What's your favorite thing on your menu right now and why?
Our Salad Paysanne — it's our 'chubby kid' salad, overindulgent by nature, but absolutely delicious. It's got pork croquettes, sweetbreads, duck confit, bacon, potatoes, lentils, frisee, beets and dijon vinaigrette.
Where do you like to eat when you're not working?
When I have time to go out and have a nice meal, I like to go to Nine-Ten in La Jolla and Hane in Banker's Hill. Jason Knibb at Nine-Ten is a real talent and while I've been lucky to be sent out some chef specials when I go in, I can recommend the slow roasted lamb loin, as well as the braised lamb shoulder and nettle tortellini.
Hane is hands down my favorite spot for sushi. I trust everything to Roger (Nakamura); what he sends out is always right on the mark. The sashimi plate with fried spot prawn or the spicy tuna on a fried rice cracker with ponzu are must-have items whenever I dine there.
Anything that you're "over" in terms of played-out restaurant and food trends or ingredients?
I'm a simple man, so anything that over-complicates food or service will make me sigh, i.e. molecular gastronomy, over-the-top mixology, etc. Both things can be done well, but if it's being done for the sake of the trend and is not executed well, the attempt alone becomes that much more disappointing.
Do you have a wish or request for the San Diego food scene or local diners?
We've got great eaters in San Diego, but I'd love to see a higher percentage of them be a little more open minded when dining out. San Diego is lucky in that it has a wonderful community of people trying to push the scene forward and for that to be successful, we need to encourage our current audience to go there with us. Any good restaurant should want to help diners create new experiences, but it's hard, especially when everyone's a critic.
We'd never judge anyone for taking a risk; we do it every day. So, really, what's the worst that can happen: a guest tries something new, hates it, and is able to make another selection from the menu? Doesn't sound so bad!
What makes cooking in San Diego different than other cities you've worked in?

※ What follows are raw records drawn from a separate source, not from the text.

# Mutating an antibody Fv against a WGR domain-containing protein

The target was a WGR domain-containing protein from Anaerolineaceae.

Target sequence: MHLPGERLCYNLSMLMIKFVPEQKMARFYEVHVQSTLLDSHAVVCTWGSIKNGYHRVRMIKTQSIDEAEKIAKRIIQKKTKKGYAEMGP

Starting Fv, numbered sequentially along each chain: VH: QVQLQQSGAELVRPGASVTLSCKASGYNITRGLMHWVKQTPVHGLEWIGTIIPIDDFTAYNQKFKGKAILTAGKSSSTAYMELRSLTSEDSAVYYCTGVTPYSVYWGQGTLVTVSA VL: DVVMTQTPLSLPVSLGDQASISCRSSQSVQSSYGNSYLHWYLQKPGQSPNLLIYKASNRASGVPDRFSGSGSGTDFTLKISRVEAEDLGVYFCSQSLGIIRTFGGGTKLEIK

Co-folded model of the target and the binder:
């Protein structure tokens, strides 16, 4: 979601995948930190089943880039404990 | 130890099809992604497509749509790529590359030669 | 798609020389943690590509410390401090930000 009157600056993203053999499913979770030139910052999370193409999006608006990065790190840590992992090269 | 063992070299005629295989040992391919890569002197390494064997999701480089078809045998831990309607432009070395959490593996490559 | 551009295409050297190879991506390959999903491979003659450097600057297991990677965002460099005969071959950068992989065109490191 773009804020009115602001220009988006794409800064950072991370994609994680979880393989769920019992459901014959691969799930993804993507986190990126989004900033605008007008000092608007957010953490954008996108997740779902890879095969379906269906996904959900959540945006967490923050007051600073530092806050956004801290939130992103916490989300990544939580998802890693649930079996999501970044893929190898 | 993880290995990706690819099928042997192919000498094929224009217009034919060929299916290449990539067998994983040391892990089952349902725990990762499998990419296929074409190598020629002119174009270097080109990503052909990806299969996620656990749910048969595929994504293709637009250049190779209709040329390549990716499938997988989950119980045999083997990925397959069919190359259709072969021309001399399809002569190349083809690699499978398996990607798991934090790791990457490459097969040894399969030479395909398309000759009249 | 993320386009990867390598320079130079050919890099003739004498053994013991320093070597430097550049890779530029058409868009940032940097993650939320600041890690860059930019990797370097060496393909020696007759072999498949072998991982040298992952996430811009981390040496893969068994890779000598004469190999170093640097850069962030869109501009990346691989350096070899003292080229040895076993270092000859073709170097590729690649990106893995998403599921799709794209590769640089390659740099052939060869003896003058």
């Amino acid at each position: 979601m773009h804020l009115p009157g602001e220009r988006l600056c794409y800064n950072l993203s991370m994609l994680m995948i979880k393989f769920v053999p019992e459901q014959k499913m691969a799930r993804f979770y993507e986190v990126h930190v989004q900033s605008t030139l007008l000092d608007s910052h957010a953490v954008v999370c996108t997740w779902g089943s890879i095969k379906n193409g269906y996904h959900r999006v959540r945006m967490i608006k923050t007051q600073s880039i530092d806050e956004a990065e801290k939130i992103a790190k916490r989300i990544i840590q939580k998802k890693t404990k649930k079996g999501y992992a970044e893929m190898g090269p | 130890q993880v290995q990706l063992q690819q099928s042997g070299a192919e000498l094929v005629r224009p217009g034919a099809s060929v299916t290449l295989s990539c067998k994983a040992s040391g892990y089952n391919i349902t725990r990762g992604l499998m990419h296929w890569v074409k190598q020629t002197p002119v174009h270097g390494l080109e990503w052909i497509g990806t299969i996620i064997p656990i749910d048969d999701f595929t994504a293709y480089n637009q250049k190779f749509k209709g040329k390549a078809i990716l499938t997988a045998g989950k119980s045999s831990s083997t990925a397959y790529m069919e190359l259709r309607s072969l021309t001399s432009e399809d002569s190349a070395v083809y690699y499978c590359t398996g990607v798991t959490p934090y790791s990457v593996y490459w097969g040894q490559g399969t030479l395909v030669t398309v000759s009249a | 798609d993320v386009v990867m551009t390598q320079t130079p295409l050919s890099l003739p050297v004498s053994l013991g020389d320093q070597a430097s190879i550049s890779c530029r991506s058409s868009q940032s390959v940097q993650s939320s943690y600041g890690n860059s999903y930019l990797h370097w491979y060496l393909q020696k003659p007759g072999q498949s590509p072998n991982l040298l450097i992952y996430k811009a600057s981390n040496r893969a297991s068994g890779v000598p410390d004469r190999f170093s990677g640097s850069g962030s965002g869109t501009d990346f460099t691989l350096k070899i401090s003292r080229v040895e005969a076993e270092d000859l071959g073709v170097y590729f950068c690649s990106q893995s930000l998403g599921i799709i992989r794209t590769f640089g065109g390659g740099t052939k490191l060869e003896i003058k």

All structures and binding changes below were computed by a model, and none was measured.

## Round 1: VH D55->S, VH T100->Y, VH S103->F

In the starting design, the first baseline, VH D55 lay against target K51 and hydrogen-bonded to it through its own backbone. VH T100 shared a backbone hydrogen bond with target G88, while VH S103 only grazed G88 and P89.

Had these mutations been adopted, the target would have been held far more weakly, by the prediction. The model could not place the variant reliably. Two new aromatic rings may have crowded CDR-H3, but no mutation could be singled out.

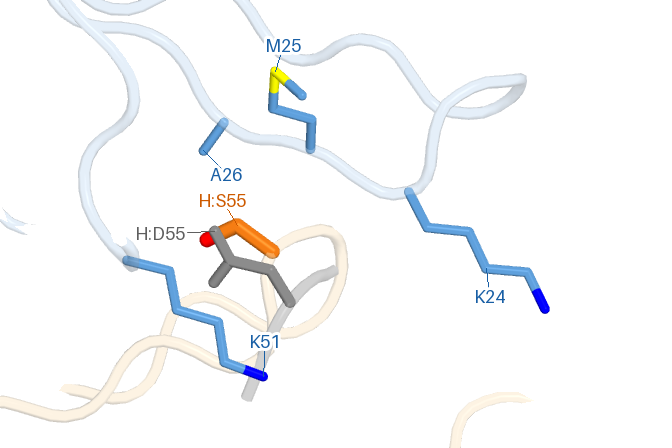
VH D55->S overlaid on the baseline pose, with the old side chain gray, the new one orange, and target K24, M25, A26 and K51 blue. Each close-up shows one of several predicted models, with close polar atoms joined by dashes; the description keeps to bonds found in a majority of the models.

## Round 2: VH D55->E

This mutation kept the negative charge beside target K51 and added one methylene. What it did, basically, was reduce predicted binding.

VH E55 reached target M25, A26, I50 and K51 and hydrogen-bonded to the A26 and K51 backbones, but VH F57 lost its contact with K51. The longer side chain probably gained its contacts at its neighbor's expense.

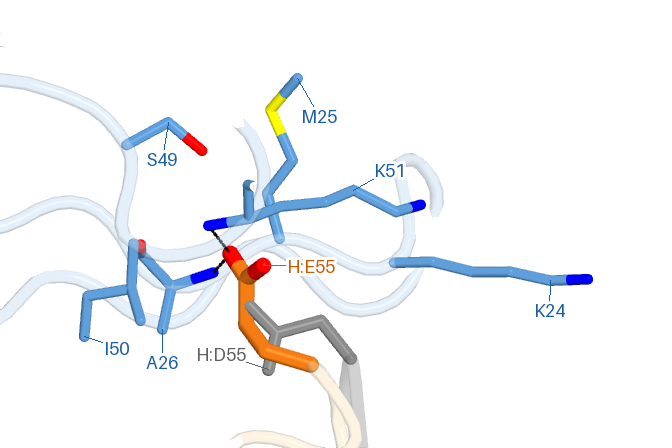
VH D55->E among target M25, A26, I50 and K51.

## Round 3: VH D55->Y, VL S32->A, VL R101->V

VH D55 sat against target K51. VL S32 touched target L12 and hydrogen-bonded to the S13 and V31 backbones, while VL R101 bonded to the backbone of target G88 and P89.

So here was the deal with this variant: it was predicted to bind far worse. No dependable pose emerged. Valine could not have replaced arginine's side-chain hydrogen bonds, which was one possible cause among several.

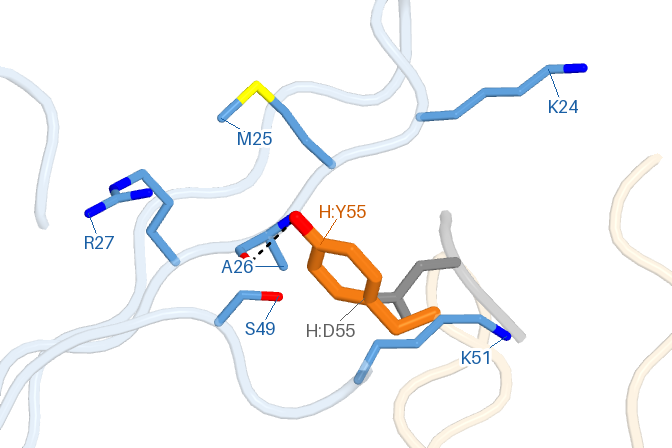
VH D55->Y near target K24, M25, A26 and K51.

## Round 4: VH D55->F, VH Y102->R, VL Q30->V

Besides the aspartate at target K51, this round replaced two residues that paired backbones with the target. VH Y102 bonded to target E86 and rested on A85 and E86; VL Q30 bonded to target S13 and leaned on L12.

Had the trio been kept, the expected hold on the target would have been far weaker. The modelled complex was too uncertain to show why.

No place is quite like San Francisco for me, but I made San Diego my home for a reason. In addition to the culinary community here, the produce here is some of the best in the world. I have a deep affinity for Chino Farm. I can identify with the passion they have and their need to always try new things. At the end of the day, they yield a great product and it makes my job that much easier. I'm able to skip worrying about the quality of my ingredients and get to the creative, cooking part that I love.